Sobre a necessidade de uma política nacional mais integrada contra a pirataria no setor de autopeças, Wetter afirma que é fundamental. “A existência de um desmonte ilegal em uma área próxima pode impactar o volume de roubos em estados com fiscalização efetiva. Por isso, compartilhamos as boas práticas de São Paulo com outros Detrans, o Denatran, e estados do Nordeste e Norte. Muitas pessoas vêm nos visitar para entender nosso modelo”, relata.
Mais do que coibir o crime, o objetivo é estruturar o mercado. Combater a comercialização de autopeças ilegais vai além da segurança pública — é também fortalecer o ecossistema automotivo.

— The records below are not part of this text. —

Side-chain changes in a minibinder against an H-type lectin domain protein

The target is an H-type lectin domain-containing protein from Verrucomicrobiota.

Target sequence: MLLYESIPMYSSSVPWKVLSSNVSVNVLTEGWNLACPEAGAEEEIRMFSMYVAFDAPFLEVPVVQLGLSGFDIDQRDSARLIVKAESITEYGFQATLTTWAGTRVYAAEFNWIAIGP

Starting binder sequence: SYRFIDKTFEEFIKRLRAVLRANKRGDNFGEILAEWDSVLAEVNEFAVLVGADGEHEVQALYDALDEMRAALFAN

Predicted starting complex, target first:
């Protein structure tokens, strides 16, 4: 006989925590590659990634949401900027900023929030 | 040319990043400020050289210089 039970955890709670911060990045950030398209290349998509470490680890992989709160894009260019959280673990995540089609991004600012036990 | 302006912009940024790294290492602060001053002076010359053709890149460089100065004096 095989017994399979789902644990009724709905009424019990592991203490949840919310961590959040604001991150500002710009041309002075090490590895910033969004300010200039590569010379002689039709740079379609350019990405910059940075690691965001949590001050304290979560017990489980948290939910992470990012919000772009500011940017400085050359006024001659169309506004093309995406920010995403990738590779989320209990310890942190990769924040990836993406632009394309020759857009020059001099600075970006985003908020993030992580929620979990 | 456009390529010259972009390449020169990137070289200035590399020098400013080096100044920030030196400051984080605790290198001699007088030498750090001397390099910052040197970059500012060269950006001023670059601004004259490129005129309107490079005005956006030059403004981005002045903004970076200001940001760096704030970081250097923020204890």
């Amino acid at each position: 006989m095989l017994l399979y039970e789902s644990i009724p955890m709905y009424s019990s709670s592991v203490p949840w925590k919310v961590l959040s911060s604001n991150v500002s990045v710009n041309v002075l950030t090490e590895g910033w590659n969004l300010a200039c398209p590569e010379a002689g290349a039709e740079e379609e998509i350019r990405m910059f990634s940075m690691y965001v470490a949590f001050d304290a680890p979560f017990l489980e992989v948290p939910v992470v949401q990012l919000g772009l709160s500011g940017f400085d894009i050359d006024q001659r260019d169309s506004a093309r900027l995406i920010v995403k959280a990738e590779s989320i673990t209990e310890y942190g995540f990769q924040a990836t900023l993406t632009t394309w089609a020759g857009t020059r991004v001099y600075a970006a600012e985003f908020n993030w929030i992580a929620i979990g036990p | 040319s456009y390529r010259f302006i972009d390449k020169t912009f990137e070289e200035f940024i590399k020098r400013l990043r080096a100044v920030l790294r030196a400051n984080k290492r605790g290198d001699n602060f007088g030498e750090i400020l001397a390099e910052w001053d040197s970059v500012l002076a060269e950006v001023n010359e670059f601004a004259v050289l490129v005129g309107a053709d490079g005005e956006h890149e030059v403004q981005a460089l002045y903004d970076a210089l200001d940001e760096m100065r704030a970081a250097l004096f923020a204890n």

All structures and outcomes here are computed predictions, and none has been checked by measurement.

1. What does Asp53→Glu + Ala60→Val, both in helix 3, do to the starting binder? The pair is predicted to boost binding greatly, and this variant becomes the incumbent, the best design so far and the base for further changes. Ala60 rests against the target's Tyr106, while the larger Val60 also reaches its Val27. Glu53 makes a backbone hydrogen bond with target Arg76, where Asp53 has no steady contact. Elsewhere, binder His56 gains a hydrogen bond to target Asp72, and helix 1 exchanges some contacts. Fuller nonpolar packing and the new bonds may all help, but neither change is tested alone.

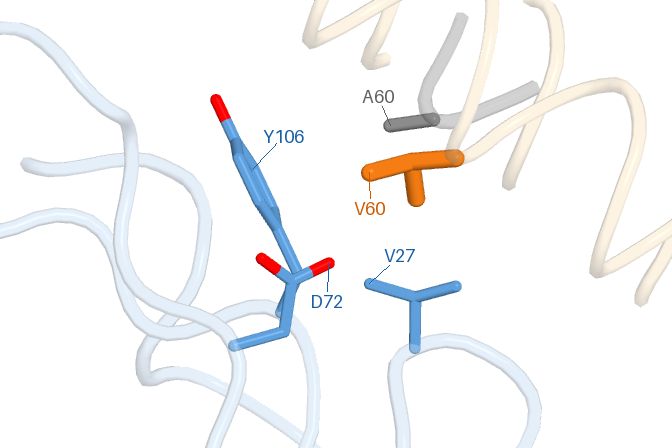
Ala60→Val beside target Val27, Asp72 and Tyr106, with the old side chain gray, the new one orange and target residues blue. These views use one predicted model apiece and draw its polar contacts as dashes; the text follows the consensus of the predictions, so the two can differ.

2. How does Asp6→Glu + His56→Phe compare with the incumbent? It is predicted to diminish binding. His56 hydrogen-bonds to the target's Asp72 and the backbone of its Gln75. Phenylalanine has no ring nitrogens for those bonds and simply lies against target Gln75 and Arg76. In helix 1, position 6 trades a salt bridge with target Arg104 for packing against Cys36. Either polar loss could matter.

Quando peças de origem duvidosa chegam ao consumidor, todo o mercado de reposição perde em credibilidade, receita, segurança e confiança.
A construção de um ambiente mais seguro e formal depende não só da repressão aos canais ilegais, mas também de políticas que incentivem a adoção de boas práticas. Conforme conclui a pesquisa de André Mancha, “uma política pública bem desenhada pode alterar os incentivos do crime, e isso precisa ser aproveitado pelo poder público”.
É hora de transformar diagnósticos em estratégias e experiências bem-sucedidas em políticas estruturantes. A regulação eficaz do desmonte é um passo importante — porém, só será uma ferramenta definitiva se adotada em escala nacional, com fiscalização contínua, colaboração entre esferas governamentais e participação ativa da sociedade civil e do mercado. Só assim o país poderá, de fato, desmontar a engrenagem que alimenta a pirataria de autopeças.